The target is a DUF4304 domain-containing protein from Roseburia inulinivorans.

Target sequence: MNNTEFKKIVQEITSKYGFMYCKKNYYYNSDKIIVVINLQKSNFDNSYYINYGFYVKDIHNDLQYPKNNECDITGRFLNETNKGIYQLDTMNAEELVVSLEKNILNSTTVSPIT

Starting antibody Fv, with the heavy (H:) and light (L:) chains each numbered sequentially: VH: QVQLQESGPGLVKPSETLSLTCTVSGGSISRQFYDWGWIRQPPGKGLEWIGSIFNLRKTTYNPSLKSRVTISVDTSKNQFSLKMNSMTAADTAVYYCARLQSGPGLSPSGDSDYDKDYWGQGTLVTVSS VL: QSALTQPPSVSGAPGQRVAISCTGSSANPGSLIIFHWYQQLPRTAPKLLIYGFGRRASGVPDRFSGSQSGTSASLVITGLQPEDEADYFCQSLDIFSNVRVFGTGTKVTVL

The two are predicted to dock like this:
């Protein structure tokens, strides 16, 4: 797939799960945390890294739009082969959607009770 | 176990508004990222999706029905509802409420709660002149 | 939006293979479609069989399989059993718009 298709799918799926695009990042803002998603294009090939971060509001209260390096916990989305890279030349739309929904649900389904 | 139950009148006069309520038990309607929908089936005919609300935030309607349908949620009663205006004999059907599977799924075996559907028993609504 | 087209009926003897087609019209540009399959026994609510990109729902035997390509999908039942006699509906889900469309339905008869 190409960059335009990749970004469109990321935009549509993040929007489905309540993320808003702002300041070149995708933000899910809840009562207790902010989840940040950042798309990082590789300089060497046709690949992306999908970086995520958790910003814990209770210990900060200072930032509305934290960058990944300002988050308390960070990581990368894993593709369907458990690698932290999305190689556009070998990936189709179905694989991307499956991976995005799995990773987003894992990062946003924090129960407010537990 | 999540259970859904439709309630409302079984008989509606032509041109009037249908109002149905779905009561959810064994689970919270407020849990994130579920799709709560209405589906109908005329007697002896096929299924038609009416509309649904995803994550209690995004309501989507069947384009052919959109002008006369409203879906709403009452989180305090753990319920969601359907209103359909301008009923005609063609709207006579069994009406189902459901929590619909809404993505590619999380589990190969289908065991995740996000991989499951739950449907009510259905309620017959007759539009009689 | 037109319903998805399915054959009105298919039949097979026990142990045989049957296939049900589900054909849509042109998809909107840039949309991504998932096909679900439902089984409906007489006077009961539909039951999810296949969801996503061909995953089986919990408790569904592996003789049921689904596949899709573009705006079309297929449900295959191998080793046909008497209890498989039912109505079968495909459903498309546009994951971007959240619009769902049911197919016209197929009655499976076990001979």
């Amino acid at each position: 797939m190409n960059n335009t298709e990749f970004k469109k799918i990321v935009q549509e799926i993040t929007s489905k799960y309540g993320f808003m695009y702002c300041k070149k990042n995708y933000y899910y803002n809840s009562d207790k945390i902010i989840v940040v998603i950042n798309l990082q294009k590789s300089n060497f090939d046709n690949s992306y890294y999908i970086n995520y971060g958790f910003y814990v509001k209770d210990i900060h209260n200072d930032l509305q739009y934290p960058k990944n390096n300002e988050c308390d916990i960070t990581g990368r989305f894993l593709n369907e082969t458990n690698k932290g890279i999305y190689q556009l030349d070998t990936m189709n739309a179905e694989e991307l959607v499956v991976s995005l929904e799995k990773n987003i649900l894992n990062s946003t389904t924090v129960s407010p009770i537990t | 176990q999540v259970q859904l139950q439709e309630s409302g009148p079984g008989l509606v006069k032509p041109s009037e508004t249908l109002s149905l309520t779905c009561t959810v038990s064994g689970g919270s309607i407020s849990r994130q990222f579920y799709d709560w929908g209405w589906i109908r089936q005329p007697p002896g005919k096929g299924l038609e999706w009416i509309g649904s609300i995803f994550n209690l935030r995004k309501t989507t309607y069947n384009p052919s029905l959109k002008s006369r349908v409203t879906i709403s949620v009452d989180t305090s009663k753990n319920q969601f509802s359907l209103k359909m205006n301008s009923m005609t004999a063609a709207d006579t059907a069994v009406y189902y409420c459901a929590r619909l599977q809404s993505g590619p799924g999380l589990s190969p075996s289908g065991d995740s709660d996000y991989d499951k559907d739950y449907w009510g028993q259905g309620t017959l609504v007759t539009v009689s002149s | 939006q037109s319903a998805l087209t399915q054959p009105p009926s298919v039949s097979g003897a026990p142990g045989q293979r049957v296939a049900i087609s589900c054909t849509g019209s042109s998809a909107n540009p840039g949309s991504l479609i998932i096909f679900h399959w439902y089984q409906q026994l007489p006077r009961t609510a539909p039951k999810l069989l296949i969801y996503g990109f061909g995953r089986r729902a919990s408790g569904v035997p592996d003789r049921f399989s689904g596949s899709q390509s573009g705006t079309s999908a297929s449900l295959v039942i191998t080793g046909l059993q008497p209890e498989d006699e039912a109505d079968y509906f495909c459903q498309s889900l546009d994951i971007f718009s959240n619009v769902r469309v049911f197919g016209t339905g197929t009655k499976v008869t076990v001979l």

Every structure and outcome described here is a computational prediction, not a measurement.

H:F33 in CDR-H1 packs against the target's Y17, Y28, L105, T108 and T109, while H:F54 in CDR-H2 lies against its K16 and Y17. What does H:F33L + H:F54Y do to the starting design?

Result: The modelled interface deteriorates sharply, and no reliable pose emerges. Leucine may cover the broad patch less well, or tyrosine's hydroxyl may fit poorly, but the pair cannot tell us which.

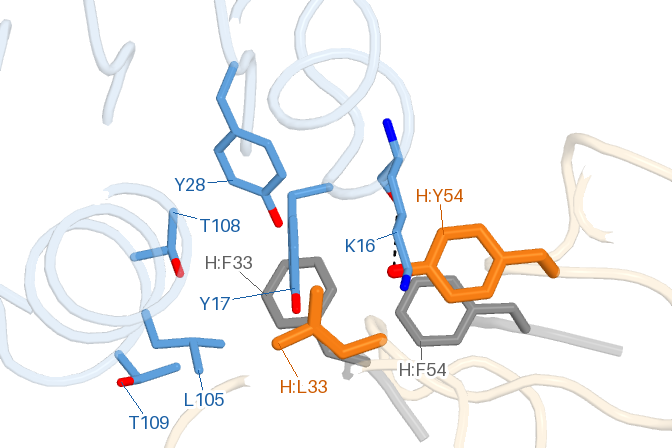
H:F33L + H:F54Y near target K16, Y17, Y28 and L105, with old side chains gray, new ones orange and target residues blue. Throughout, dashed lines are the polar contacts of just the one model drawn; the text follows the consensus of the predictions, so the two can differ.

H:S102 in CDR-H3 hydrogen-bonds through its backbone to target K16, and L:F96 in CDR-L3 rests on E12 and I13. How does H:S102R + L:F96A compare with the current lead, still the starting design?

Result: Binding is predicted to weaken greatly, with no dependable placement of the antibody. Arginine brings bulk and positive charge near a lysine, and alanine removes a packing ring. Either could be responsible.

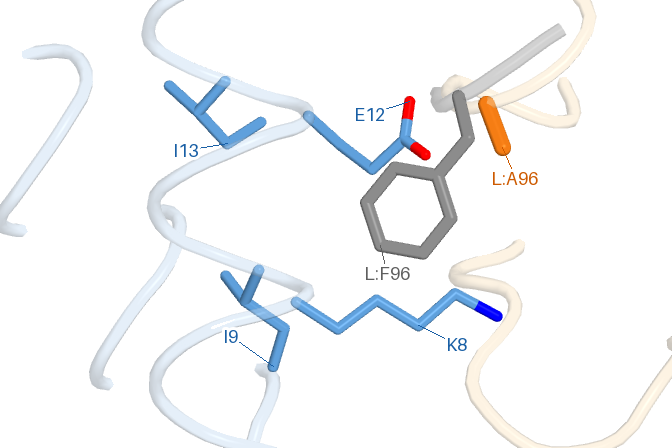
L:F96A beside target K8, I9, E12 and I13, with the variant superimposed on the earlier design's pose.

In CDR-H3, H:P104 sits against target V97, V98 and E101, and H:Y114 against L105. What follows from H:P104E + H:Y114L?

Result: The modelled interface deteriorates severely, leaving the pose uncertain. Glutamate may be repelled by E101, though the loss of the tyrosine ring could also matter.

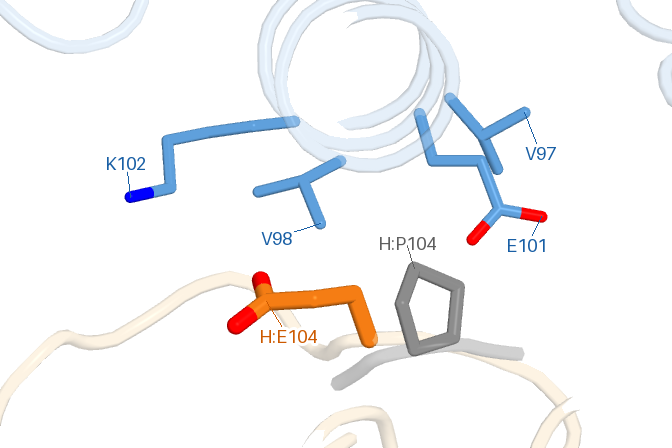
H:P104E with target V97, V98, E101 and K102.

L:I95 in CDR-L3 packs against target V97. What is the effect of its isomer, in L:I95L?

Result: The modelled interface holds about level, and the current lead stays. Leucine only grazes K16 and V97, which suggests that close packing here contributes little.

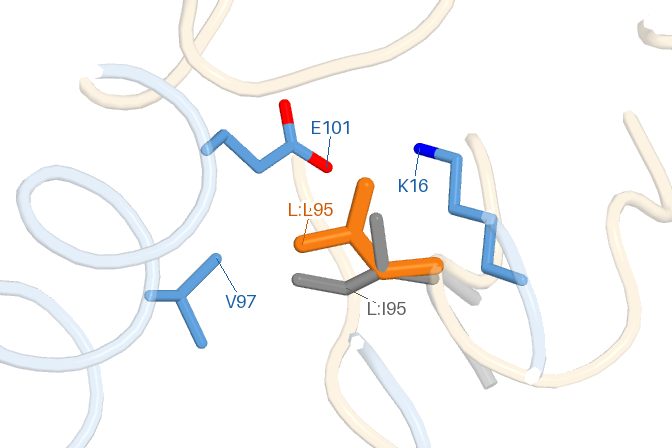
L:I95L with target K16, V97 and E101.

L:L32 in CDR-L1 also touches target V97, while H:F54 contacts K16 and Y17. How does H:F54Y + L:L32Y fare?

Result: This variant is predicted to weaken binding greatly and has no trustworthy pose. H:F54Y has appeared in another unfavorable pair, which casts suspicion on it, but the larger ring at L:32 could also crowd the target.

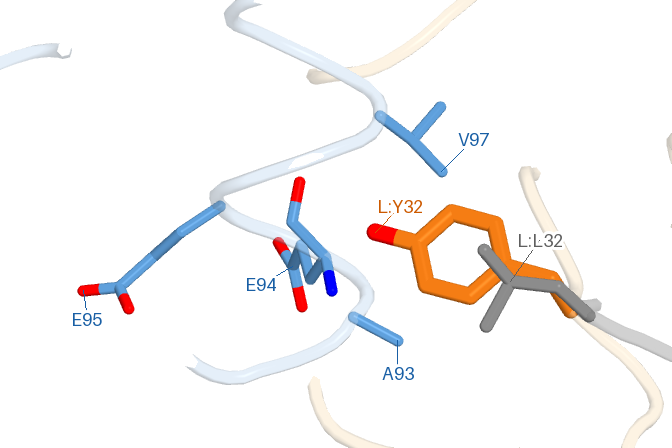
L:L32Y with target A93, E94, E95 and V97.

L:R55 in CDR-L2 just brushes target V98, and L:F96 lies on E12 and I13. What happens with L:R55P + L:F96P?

WORK TO BE COMPLETED:
In the copy, include exactly the lines from the one with "Result: Binding is" through the final line of the data, both ends included, and no pictures.

TASK RESPONSE:
Result: Binding is predicted to weaken greatly, with no dependable placement of the antibody. Arginine brings bulk and positive charge near a lysine, and alanine removes a packing ring. Either could be responsible.

L:F96A beside target K8, I9, E12 and I13, with the variant superimposed on the earlier design's pose.

In CDR-H3, H:P104 sits against target V97, V98 and E101, and H:Y114 against L105. What follows from H:P104E + H:Y114L?

Result: The modelled interface deteriorates severely, leaving the pose uncertain. Glutamate may be repelled by E101, though the loss of the tyrosine ring could also matter.

H:P104E with target V97, V98, E101 and K102.

L:I95 in CDR-L3 packs against target V97. What is the effect of its isomer, in L:I95L?

Result: The modelled interface holds about level, and the current lead stays. Leucine only grazes K16 and V97, which suggests that close packing here contributes little.

L:I95L with target K16, V97 and E101.

L:L32 in CDR-L1 also touches target V97, while H:F54 contacts K16 and Y17. How does H:F54Y + L:L32Y fare?

Result: This variant is predicted to weaken binding greatly and has no trustworthy pose. H:F54Y has appeared in another unfavorable pair, which casts suspicion on it, but the larger ring at L:32 could also crowd the target.

L:L32Y with target A93, E94, E95 and V97.

L:R55 in CDR-L2 just brushes target V98, and L:F96 lies on E12 and I13. What happens with L:R55P + L:F96P?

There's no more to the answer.